-- Data records --

-=-=-=-=-

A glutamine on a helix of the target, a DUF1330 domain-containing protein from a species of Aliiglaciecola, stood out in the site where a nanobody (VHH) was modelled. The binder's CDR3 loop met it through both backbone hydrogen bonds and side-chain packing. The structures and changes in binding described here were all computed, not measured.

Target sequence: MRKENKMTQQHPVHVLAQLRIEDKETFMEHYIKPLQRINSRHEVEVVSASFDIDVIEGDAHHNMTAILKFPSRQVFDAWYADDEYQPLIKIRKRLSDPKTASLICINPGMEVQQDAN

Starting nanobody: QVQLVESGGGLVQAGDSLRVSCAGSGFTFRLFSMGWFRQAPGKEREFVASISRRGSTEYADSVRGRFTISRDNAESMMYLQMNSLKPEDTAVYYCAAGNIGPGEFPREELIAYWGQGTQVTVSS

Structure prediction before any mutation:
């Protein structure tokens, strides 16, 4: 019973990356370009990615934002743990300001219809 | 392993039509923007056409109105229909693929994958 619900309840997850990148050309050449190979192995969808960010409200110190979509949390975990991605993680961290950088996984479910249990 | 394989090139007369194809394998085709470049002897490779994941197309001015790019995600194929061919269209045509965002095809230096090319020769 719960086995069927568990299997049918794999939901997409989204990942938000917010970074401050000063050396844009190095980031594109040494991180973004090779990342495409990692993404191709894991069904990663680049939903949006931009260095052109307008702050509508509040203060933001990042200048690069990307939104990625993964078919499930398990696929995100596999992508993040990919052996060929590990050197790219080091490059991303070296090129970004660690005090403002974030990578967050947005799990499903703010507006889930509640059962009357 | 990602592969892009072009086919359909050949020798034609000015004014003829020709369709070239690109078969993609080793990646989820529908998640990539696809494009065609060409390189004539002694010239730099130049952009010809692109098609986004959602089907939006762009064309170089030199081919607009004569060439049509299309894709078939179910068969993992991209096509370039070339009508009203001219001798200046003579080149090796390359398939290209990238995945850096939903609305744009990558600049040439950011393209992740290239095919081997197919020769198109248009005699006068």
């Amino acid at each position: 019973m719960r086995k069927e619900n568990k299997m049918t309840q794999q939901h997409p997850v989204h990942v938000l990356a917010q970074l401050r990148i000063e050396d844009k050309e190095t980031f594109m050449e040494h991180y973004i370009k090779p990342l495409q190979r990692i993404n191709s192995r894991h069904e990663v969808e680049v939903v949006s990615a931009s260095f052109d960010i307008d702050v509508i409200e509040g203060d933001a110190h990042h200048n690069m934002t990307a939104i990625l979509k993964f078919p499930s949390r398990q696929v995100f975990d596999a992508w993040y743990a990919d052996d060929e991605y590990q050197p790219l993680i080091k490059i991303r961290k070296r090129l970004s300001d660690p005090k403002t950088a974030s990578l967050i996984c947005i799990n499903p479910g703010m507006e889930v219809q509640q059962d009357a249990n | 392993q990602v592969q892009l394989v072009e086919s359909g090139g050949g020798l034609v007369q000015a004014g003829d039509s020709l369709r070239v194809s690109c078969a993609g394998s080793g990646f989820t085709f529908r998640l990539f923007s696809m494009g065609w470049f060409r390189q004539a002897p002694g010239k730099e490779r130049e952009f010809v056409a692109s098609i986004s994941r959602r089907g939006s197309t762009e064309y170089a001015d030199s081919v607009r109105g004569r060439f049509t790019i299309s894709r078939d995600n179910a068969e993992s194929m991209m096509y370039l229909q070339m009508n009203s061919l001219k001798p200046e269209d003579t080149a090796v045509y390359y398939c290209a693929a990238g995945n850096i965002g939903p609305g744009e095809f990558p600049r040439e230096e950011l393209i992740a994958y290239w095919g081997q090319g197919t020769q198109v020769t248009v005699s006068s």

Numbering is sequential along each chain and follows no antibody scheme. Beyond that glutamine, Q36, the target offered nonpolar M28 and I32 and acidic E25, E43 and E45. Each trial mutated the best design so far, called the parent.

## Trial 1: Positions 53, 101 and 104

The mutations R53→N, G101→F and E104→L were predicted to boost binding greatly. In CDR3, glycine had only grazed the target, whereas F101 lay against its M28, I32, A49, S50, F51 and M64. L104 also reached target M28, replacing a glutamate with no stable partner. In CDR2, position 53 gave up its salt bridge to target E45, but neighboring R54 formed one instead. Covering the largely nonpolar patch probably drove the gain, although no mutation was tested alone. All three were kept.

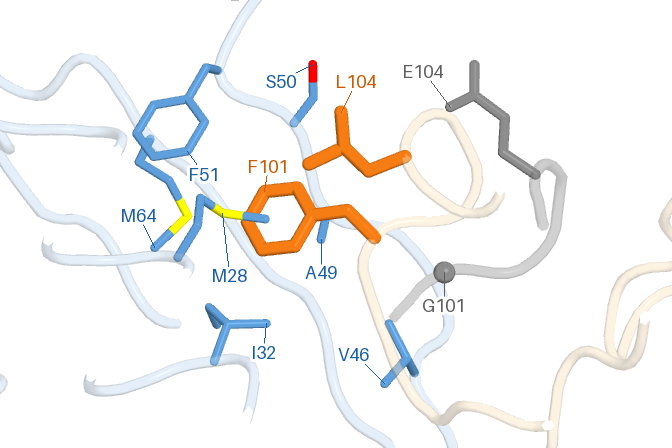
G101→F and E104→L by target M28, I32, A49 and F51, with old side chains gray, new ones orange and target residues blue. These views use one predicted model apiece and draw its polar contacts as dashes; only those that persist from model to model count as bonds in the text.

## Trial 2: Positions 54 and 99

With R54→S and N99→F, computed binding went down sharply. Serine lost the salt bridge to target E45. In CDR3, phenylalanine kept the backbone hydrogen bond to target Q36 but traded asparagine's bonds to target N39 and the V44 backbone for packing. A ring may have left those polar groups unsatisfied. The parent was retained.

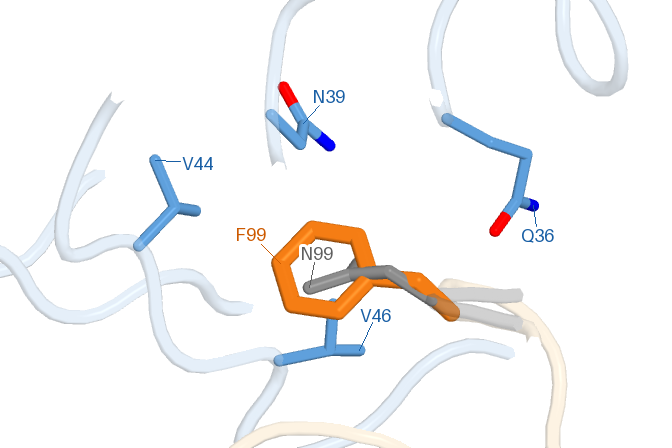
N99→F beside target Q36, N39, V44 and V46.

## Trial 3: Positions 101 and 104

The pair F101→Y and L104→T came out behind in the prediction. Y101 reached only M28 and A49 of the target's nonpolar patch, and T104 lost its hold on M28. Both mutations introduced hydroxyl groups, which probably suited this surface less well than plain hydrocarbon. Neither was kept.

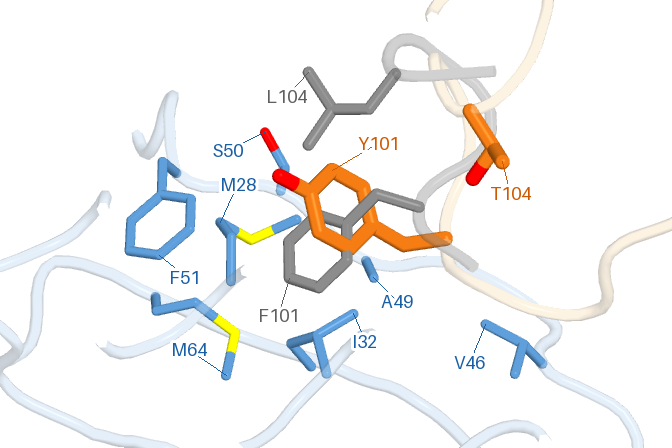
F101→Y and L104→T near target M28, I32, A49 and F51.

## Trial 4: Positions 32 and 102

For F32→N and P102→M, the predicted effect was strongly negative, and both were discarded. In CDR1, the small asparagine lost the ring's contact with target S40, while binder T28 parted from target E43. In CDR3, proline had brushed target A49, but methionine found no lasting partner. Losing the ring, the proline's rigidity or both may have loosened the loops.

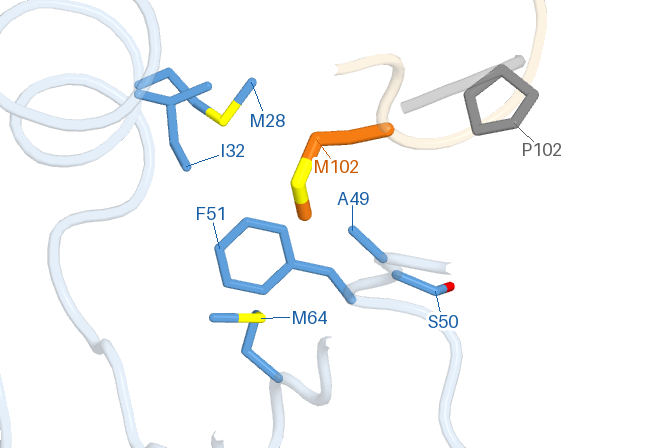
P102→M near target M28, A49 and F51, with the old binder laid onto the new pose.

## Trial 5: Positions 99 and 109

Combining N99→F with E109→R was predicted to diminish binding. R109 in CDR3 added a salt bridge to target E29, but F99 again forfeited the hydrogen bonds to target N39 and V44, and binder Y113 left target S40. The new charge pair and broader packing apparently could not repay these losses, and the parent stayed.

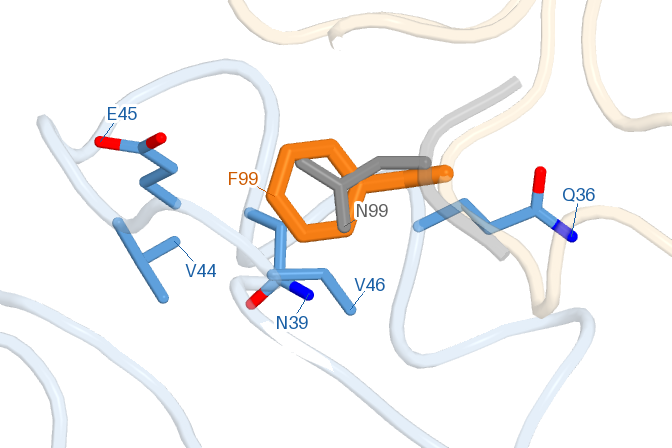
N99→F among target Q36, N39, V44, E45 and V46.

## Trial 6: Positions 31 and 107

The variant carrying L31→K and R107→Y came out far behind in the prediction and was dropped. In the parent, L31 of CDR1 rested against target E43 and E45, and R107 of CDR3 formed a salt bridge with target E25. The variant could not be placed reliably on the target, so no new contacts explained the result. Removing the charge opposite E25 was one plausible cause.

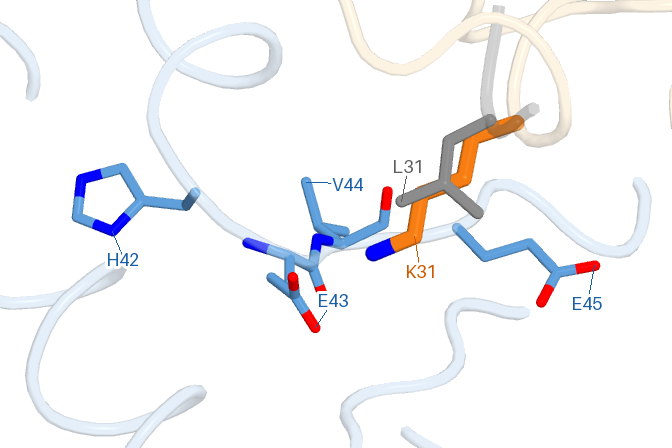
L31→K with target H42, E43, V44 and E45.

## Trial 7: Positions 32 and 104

-=-=-=-=-

-- Problem statement --
Copy out whichever lines of the listing contain the word "near".

-- Written reply --
F101→Y and L104→T near target M28, I32, A49 and F51.
P102→M near target M28, A49 and F51, with the old binder laid onto the new pose.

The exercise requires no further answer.